TASK TO COMPLETE: Print every line of the listing below, starting with the line that holds "# Sequence changes" and going on through the line that holds "In silico complex, binder", both included, and print nothing else.

MATERIAL PROVIDED:
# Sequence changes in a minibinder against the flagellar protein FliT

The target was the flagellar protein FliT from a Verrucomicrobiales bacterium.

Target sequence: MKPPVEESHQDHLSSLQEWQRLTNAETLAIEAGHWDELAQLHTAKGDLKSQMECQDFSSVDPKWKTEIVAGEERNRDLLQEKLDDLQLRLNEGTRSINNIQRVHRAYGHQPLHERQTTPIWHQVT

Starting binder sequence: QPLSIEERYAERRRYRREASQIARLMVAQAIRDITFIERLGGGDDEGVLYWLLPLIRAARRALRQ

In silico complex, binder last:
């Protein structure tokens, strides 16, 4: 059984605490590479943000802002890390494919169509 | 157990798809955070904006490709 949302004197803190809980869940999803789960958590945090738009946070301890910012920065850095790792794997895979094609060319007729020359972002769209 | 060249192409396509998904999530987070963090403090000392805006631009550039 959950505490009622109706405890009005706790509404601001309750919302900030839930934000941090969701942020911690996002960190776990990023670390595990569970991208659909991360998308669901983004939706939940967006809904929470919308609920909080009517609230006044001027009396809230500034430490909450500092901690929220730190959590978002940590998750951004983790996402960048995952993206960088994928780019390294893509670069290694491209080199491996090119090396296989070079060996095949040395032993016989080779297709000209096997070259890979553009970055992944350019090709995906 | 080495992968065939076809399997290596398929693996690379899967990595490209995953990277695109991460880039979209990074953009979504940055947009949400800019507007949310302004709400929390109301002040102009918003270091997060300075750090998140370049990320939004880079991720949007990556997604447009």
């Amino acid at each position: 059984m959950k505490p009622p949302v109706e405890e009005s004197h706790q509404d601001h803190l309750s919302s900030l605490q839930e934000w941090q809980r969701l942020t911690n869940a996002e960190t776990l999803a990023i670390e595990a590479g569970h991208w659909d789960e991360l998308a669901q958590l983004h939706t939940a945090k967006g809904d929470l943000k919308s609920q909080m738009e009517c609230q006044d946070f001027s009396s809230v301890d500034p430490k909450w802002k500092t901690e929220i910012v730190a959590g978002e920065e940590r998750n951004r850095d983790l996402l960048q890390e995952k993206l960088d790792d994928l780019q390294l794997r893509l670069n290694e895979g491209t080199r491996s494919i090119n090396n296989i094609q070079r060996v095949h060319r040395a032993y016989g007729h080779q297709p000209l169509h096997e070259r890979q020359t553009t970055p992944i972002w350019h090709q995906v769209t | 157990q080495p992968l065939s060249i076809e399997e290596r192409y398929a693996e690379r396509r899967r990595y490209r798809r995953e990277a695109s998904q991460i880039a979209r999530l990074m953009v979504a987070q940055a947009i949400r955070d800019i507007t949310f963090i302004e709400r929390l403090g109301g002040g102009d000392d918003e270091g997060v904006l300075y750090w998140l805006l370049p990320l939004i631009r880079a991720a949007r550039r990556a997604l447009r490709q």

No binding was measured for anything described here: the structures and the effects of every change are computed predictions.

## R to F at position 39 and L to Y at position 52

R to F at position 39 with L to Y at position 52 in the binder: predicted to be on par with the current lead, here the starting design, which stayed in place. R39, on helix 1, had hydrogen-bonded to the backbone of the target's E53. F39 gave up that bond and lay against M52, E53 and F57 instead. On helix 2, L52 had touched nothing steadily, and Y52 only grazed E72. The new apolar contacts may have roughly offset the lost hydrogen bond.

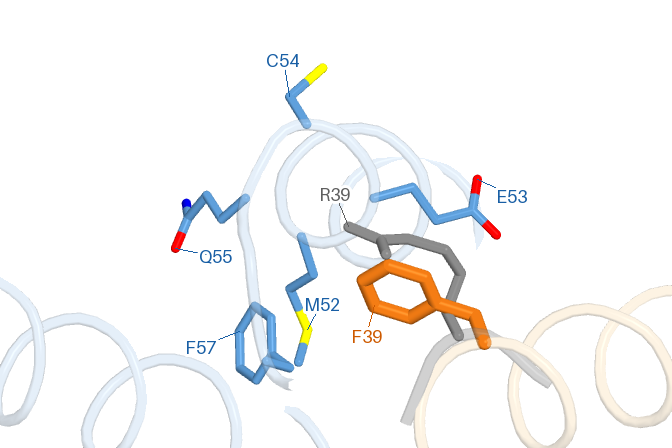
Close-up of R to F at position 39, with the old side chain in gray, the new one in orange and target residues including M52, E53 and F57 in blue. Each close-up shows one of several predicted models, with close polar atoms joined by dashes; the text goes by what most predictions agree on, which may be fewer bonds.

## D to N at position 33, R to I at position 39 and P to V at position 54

==

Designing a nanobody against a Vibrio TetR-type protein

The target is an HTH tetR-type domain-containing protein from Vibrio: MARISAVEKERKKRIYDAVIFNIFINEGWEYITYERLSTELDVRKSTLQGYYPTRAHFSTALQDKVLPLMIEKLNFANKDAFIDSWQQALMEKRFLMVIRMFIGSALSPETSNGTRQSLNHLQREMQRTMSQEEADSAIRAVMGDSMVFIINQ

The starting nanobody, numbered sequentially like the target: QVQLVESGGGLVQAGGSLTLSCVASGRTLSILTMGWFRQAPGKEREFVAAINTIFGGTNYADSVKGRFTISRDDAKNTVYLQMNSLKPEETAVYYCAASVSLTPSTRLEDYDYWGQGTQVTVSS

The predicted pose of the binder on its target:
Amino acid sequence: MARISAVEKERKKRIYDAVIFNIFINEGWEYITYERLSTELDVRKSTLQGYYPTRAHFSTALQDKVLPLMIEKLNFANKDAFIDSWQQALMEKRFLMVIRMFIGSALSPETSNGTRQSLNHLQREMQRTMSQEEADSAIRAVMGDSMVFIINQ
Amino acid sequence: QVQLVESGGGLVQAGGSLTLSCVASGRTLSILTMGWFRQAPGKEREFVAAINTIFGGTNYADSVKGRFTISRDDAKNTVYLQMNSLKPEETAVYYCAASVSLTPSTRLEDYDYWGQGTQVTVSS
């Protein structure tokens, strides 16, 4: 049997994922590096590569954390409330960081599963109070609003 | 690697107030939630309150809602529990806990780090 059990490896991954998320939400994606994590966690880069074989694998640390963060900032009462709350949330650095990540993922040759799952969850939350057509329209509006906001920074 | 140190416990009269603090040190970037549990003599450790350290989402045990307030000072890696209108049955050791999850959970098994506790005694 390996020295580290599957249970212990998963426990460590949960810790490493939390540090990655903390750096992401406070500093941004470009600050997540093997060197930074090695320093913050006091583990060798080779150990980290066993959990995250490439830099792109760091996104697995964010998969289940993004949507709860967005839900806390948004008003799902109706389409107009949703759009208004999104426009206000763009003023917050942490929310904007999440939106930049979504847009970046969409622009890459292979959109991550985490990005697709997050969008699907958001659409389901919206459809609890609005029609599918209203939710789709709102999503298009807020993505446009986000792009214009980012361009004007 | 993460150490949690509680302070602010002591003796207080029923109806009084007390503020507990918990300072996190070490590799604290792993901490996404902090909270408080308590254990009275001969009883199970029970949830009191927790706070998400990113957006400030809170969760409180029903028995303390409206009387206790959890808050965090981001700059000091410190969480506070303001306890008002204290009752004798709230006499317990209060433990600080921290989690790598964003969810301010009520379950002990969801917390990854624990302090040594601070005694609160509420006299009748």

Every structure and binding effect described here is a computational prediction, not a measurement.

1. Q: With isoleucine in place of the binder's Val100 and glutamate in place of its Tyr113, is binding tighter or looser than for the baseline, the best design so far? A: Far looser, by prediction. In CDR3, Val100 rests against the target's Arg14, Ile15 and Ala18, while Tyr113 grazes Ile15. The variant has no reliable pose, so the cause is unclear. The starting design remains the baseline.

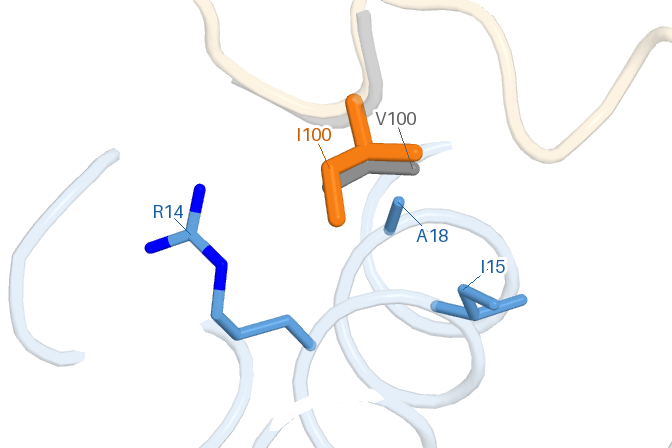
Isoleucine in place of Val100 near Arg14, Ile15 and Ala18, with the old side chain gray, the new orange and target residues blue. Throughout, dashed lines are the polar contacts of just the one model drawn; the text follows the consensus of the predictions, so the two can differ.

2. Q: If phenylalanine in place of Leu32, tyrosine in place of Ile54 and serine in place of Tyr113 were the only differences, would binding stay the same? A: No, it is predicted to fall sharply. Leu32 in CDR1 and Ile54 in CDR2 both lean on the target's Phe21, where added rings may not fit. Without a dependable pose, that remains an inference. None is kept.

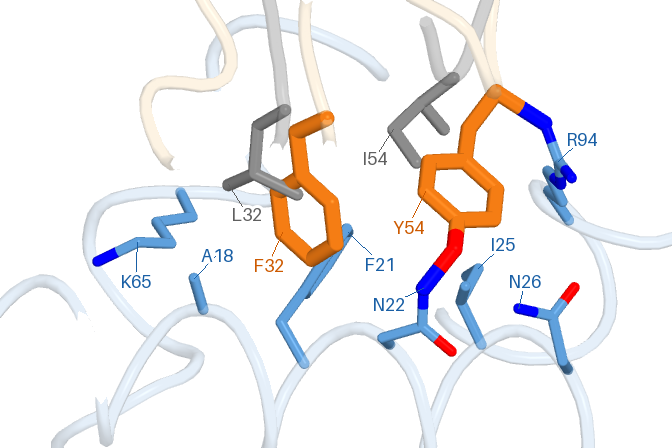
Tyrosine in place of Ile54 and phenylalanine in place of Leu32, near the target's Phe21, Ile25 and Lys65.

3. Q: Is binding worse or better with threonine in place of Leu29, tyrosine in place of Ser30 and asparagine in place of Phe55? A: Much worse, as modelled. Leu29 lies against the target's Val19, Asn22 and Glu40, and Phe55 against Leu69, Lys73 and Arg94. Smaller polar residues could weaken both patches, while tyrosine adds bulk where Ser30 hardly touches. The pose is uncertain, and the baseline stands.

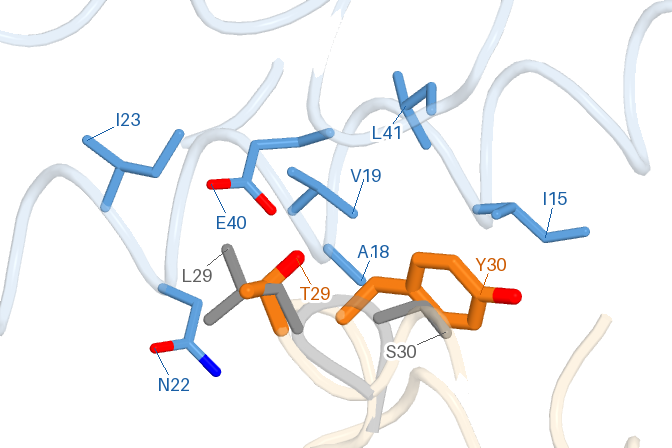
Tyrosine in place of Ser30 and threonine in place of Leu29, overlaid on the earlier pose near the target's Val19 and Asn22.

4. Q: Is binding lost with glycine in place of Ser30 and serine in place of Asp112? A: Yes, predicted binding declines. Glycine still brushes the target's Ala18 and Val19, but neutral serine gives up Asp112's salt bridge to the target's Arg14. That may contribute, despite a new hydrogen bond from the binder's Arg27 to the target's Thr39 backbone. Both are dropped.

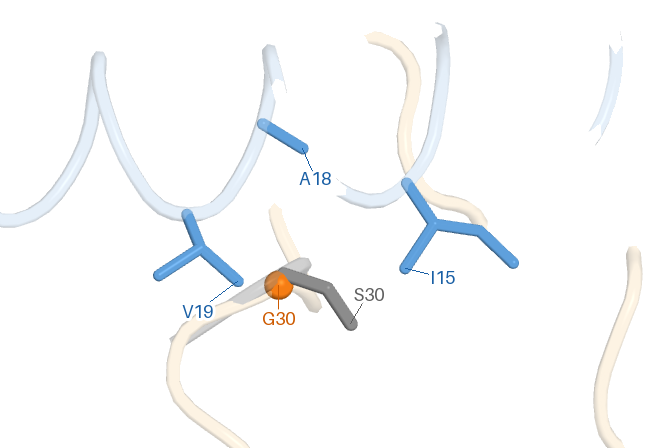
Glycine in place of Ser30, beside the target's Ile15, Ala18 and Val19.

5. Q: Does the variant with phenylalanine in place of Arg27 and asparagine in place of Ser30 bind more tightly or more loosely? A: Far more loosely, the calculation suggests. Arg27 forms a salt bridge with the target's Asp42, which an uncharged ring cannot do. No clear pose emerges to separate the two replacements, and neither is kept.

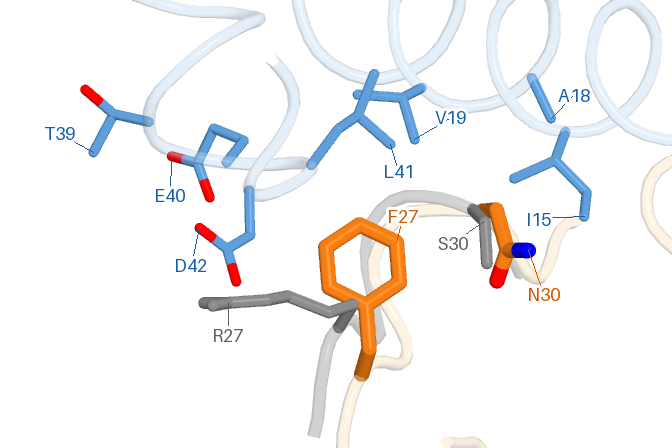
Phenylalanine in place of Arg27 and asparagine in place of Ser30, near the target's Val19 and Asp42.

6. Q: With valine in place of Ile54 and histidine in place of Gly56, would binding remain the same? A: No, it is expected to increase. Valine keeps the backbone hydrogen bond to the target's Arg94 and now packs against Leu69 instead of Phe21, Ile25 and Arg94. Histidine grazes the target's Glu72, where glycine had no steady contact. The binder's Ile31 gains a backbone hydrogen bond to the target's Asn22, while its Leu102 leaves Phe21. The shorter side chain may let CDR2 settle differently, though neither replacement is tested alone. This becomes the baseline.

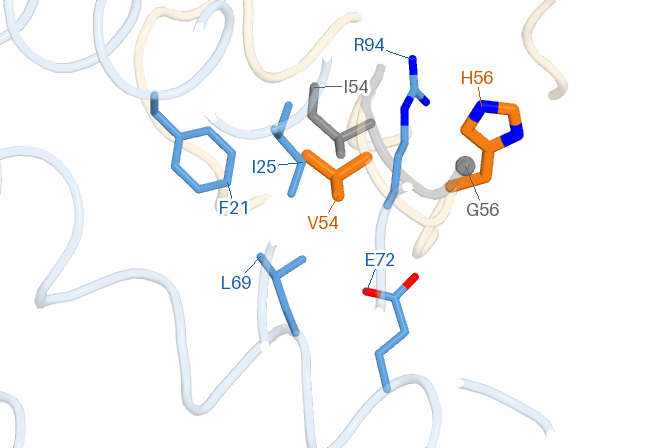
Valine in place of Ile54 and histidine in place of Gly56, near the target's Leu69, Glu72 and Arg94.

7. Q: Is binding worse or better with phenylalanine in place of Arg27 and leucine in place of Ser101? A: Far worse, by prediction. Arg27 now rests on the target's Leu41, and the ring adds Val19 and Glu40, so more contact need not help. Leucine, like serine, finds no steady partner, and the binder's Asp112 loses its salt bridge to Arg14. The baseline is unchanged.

TASK ANSWER:
# Sequence changes in a minibinder against the flagellar protein FliT

The target was the flagellar protein FliT from a Verrucomicrobiales bacterium.

Target sequence: MKPPVEESHQDHLSSLQEWQRLTNAETLAIEAGHWDELAQLHTAKGDLKSQMECQDFSSVDPKWKTEIVAGEERNRDLLQEKLDDLQLRLNEGTRSINNIQRVHRAYGHQPLHERQTTPIWHQVT

Starting binder sequence: QPLSIEERYAERRRYRREASQIARLMVAQAIRDITFIERLGGGDDEGVLYWLLPLIRAARRALRQ

In silico complex, binder last:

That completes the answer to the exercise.